* **GOAL OF THE EXERCISE**
Could you restate all of the records below exactly, with the pictures left out?

* **SUPPLIED DATA**

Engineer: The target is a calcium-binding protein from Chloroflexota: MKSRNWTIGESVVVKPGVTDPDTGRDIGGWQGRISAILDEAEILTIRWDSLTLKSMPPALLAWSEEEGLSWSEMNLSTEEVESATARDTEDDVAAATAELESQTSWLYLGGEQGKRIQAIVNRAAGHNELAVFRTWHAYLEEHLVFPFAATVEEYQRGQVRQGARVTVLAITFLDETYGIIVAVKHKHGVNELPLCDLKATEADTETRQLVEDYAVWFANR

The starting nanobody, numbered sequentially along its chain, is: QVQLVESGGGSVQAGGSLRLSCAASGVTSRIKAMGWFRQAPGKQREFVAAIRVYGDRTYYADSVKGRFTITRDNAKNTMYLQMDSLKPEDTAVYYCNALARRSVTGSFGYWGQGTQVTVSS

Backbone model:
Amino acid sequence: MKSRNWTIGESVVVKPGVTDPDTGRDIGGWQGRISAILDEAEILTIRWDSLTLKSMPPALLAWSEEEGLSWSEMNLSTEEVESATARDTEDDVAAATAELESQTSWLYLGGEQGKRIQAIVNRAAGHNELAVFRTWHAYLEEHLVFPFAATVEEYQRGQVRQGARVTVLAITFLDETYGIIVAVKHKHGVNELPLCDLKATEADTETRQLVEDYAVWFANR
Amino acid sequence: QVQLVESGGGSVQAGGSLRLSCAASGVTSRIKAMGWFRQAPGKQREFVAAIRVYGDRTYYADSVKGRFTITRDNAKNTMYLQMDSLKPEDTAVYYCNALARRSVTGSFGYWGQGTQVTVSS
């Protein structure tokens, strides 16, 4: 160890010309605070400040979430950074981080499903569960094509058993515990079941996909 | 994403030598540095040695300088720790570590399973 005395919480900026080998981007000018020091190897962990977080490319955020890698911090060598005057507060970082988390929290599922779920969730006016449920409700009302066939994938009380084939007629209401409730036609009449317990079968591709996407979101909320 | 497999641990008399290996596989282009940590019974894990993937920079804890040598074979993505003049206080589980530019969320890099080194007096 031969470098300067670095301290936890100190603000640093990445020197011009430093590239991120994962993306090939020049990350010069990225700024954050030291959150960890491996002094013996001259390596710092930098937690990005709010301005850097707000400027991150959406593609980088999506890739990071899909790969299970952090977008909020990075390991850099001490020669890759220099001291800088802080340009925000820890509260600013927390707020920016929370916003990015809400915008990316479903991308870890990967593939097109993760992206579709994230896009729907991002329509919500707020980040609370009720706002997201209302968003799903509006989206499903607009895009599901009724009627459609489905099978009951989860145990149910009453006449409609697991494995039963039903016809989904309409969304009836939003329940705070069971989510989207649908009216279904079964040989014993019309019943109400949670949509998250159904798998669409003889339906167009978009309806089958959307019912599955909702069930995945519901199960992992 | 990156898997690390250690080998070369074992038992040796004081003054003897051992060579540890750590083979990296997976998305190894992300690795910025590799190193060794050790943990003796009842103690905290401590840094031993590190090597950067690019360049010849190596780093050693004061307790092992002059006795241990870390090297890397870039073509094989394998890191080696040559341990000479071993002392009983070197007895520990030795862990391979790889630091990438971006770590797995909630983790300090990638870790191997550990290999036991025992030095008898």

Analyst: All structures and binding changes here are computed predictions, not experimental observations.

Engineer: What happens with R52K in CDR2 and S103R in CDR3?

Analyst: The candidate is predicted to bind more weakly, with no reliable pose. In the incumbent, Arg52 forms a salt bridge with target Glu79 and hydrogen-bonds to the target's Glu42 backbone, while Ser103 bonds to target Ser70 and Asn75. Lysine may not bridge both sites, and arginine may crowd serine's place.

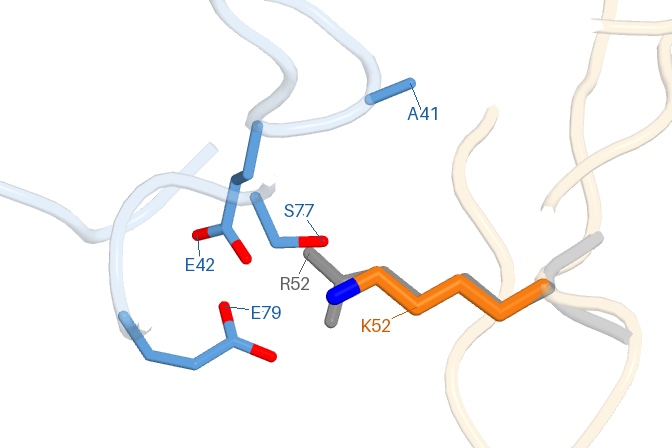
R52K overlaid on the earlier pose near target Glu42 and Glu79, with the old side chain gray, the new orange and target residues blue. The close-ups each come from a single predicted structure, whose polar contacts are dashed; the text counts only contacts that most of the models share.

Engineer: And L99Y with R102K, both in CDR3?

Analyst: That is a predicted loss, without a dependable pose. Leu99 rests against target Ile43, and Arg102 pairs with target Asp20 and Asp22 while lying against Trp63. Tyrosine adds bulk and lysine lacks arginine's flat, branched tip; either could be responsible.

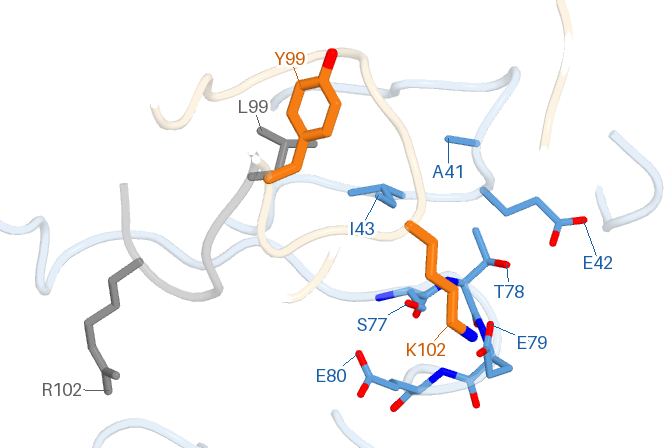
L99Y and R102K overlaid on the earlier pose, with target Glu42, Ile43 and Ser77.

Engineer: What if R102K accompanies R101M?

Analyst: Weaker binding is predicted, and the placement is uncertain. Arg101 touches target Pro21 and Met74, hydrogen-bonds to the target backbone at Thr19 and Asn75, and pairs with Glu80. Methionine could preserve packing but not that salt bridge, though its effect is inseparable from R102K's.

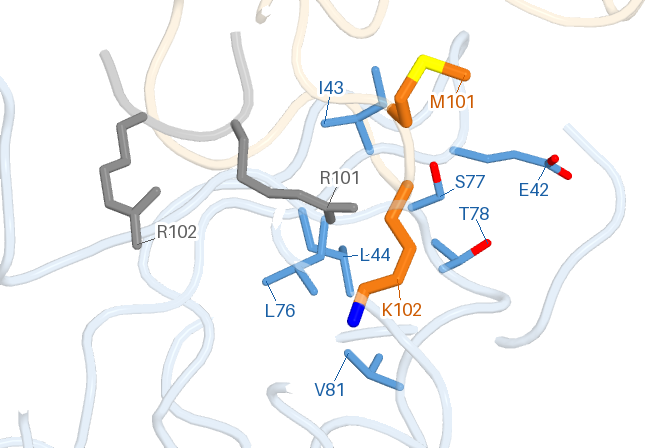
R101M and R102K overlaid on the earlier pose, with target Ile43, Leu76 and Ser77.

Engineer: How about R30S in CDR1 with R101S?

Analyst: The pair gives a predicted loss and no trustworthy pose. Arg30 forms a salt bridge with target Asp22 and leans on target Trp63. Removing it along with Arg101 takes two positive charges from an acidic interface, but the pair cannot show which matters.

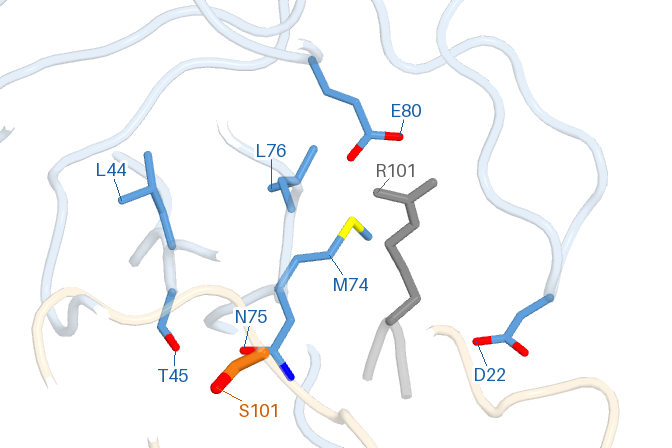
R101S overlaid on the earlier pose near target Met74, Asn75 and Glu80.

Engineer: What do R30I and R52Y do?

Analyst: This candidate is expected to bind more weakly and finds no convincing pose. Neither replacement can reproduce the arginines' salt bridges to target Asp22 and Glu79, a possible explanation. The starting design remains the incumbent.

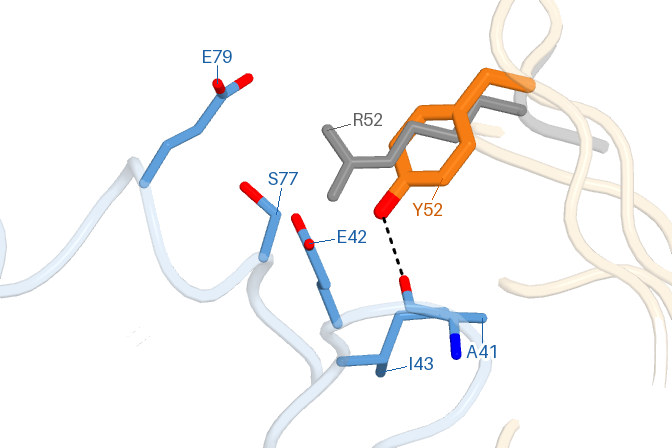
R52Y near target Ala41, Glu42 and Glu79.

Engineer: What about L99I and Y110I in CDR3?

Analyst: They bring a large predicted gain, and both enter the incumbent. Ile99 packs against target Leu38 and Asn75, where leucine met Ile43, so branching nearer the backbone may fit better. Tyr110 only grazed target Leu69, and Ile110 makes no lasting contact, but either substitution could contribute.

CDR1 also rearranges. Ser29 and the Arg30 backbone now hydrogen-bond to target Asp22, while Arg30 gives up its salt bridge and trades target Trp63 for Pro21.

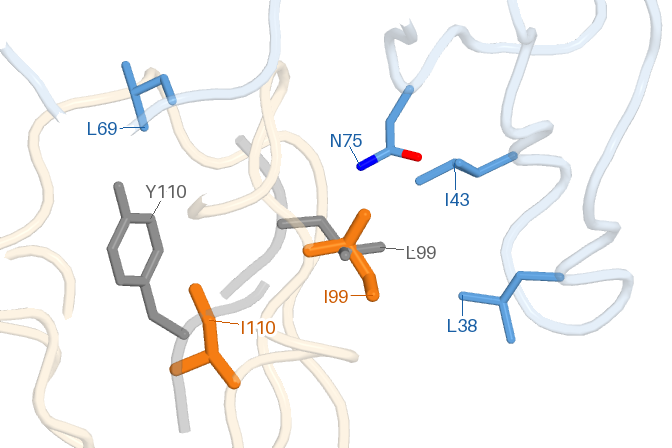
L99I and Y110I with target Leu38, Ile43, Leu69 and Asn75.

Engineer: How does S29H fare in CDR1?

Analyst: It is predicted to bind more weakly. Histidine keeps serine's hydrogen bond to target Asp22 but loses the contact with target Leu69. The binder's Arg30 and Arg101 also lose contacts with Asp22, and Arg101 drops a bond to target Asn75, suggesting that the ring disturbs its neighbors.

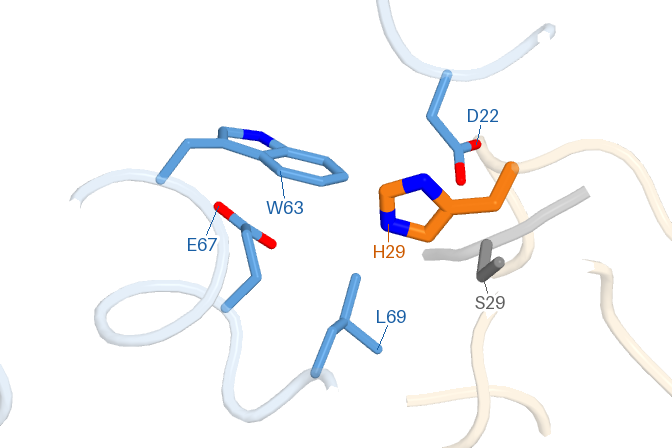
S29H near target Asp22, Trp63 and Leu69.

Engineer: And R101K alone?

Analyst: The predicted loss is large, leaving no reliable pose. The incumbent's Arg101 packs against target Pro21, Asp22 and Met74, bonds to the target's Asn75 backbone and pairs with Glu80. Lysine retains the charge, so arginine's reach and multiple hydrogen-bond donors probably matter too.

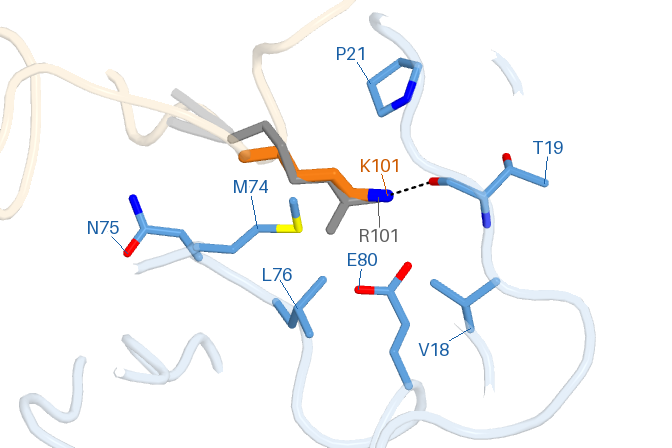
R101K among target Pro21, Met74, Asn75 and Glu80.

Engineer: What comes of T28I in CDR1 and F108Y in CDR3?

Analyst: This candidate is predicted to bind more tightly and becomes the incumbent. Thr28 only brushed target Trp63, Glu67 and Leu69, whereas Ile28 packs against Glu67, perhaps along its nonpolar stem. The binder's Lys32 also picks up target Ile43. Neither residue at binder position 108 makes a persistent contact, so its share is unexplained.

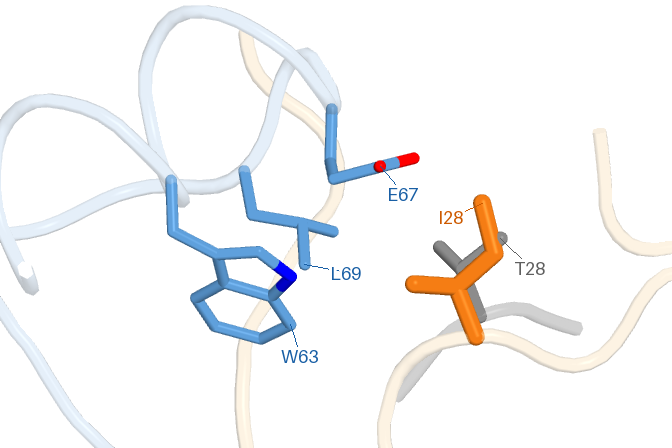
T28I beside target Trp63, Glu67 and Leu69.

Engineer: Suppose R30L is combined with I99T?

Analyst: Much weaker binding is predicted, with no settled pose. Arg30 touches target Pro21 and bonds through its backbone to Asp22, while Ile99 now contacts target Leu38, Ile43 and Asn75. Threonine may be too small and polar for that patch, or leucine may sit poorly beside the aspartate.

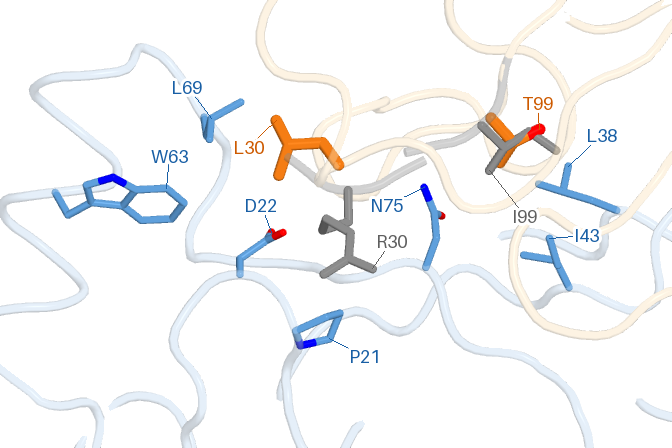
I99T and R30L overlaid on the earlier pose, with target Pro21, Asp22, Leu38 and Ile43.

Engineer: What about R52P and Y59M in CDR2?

* **TASK RESULT**
Engineer: The target is a calcium-binding protein from Chloroflexota: MKSRNWTIGESVVVKPGVTDPDTGRDIGGWQGRISAILDEAEILTIRWDSLTLKSMPPALLAWSEEEGLSWSEMNLSTEEVESATARDTEDDVAAATAELESQTSWLYLGGEQGKRIQAIVNRAAGHNELAVFRTWHAYLEEHLVFPFAATVEEYQRGQVRQGARVTVLAITFLDETYGIIVAVKHKHGVNELPLCDLKATEADTETRQLVEDYAVWFANR

The starting nanobody, numbered sequentially along its chain, is: QVQLVESGGGSVQAGGSLRLSCAASGVTSRIKAMGWFRQAPGKQREFVAAIRVYGDRTYYADSVKGRFTITRDNAKNTMYLQMDSLKPEDTAVYYCNALARRSVTGSFGYWGQGTQVTVSS

Backbone model:
Amino acid sequence: MKSRNWTIGESVVVKPGVTDPDTGRDIGGWQGRISAILDEAEILTIRWDSLTLKSMPPALLAWSEEEGLSWSEMNLSTEEVESATARDTEDDVAAATAELESQTSWLYLGGEQGKRIQAIVNRAAGHNELAVFRTWHAYLEEHLVFPFAATVEEYQRGQVRQGARVTVLAITFLDETYGIIVAVKHKHGVNELPLCDLKATEADTETRQLVEDYAVWFANR
Amino acid sequence: QVQLVESGGGSVQAGGSLRLSCAASGVTSRIKAMGWFRQAPGKQREFVAAIRVYGDRTYYADSVKGRFTITRDNAKNTMYLQMDSLKPEDTAVYYCNALARRSVTGSFGYWGQGTQVTVSS
């Protein structure tokens, strides 16, 4: 160890010309605070400040979430950074981080499903569960094509058993515990079941996909 | 994403030598540095040695300088720790570590399973 005395919480900026080998981007000018020091190897962990977080490319955020890698911090060598005057507060970082988390929290599922779920969730006016449920409700009302066939994938009380084939007629209401409730036609009449317990079968591709996407979101909320 | 497999641990008399290996596989282009940590019974894990993937920079804890040598074979993505003049206080589980530019969320890099080194007096 031969470098300067670095301290936890100190603000640093990445020197011009430093590239991120994962993306090939020049990350010069990225700024954050030291959150960890491996002094013996001259390596710092930098937690990005709010301005850097707000400027991150959406593609980088999506890739990071899909790969299970952090977008909020990075390991850099001490020669890759220099001291800088802080340009925000820890509260600013927390707020920016929370916003990015809400915008990316479903991308870890990967593939097109993760992206579709994230896009729907991002329509919500707020980040609370009720706002997201209302968003799903509006989206499903607009895009599901009724009627459609489905099978009951989860145990149910009453006449409609697991494995039963039903016809989904309409969304009836939003329940705070069971989510989207649908009216279904079964040989014993019309019943109400949670949509998250159904798998669409003889339906167009978009309806089958959307019912599955909702069930995945519901199960992992 | 990156898997690390250690080998070369074992038992040796004081003054003897051992060579540890750590083979990296997976998305190894992300690795910025590799190193060794050790943990003796009842103690905290401590840094031993590190090597950067690019360049010849190596780093050693004061307790092992002059006795241990870390090297890397870039073509094989394998890191080696040559341990000479071993002392009983070197007895520990030795862990391979790889630091990438971006770590797995909630983790300090990638870790191997550990290999036991025992030095008898």

Analyst: All structures and binding changes here are computed predictions, not experimental observations.

Engineer: What happens with R52K in CDR2 and S103R in CDR3?

Analyst: The candidate is predicted to bind more weakly, with no reliable pose. In the incumbent, Arg52 forms a salt bridge with target Glu79 and hydrogen-bonds to the target's Glu42 backbone, while Ser103 bonds to target Ser70 and Asn75. Lysine may not bridge both sites, and arginine may crowd serine's place.

R52K overlaid on the earlier pose near target Glu42 and Glu79, with the old side chain gray, the new orange and target residues blue. The close-ups each come from a single predicted structure, whose polar contacts are dashed; the text counts only contacts that most of the models share.

Engineer: And L99Y with R102K, both in CDR3?

Analyst: That is a predicted loss, without a dependable pose. Leu99 rests against target Ile43, and Arg102 pairs with target Asp20 and Asp22 while lying against Trp63. Tyrosine adds bulk and lysine lacks arginine's flat, branched tip; either could be responsible.

L99Y and R102K overlaid on the earlier pose, with target Glu42, Ile43 and Ser77.

Engineer: What if R102K accompanies R101M?

Analyst: Weaker binding is predicted, and the placement is uncertain. Arg101 touches target Pro21 and Met74, hydrogen-bonds to the target backbone at Thr19 and Asn75, and pairs with Glu80. Methionine could preserve packing but not that salt bridge, though its effect is inseparable from R102K's.

R101M and R102K overlaid on the earlier pose, with target Ile43, Leu76 and Ser77.

Engineer: How about R30S in CDR1 with R101S?

Analyst: The pair gives a predicted loss and no trustworthy pose. Arg30 forms a salt bridge with target Asp22 and leans on target Trp63. Removing it along with Arg101 takes two positive charges from an acidic interface, but the pair cannot show which matters.

R101S overlaid on the earlier pose near target Met74, Asn75 and Glu80.

Engineer: What do R30I and R52Y do?

Analyst: This candidate is expected to bind more weakly and finds no convincing pose. Neither replacement can reproduce the arginines' salt bridges to target Asp22 and Glu79, a possible explanation. The starting design remains the incumbent.

R52Y near target Ala41, Glu42 and Glu79.

Engineer: What about L99I and Y110I in CDR3?

Analyst: They bring a large predicted gain, and both enter the incumbent. Ile99 packs against target Leu38 and Asn75, where leucine met Ile43, so branching nearer the backbone may fit better. Tyr110 only grazed target Leu69, and Ile110 makes no lasting contact, but either substitution could contribute.

CDR1 also rearranges. Ser29 and the Arg30 backbone now hydrogen-bond to target Asp22, while Arg30 gives up its salt bridge and trades target Trp63 for Pro21.

L99I and Y110I with target Leu38, Ile43, Leu69 and Asn75.

Engineer: How does S29H fare in CDR1?

Analyst: It is predicted to bind more weakly. Histidine keeps serine's hydrogen bond to target Asp22 but loses the contact with target Leu69. The binder's Arg30 and Arg101 also lose contacts with Asp22, and Arg101 drops a bond to target Asn75, suggesting that the ring disturbs its neighbors.

S29H near target Asp22, Trp63 and Leu69.

Engineer: And R101K alone?

Analyst: The predicted loss is large, leaving no reliable pose. The incumbent's Arg101 packs against target Pro21, Asp22 and Met74, bonds to the target's Asn75 backbone and pairs with Glu80. Lysine retains the charge, so arginine's reach and multiple hydrogen-bond donors probably matter too.

R101K among target Pro21, Met74, Asn75 and Glu80.

Engineer: What comes of T28I in CDR1 and F108Y in CDR3?

Analyst: This candidate is predicted to bind more tightly and becomes the incumbent. Thr28 only brushed target Trp63, Glu67 and Leu69, whereas Ile28 packs against Glu67, perhaps along its nonpolar stem. The binder's Lys32 also picks up target Ile43. Neither residue at binder position 108 makes a persistent contact, so its share is unexplained.

T28I beside target Trp63, Glu67 and Leu69.

Engineer: Suppose R30L is combined with I99T?

Analyst: Much weaker binding is predicted, with no settled pose. Arg30 touches target Pro21 and bonds through its backbone to Asp22, while Ile99 now contacts target Leu38, Ile43 and Asn75. Threonine may be too small and polar for that patch, or leucine may sit poorly beside the aspartate.

I99T and R30L overlaid on the earlier pose, with target Pro21, Asp22, Leu38 and Ile43.

Engineer: What about R52P and Y59M in CDR2?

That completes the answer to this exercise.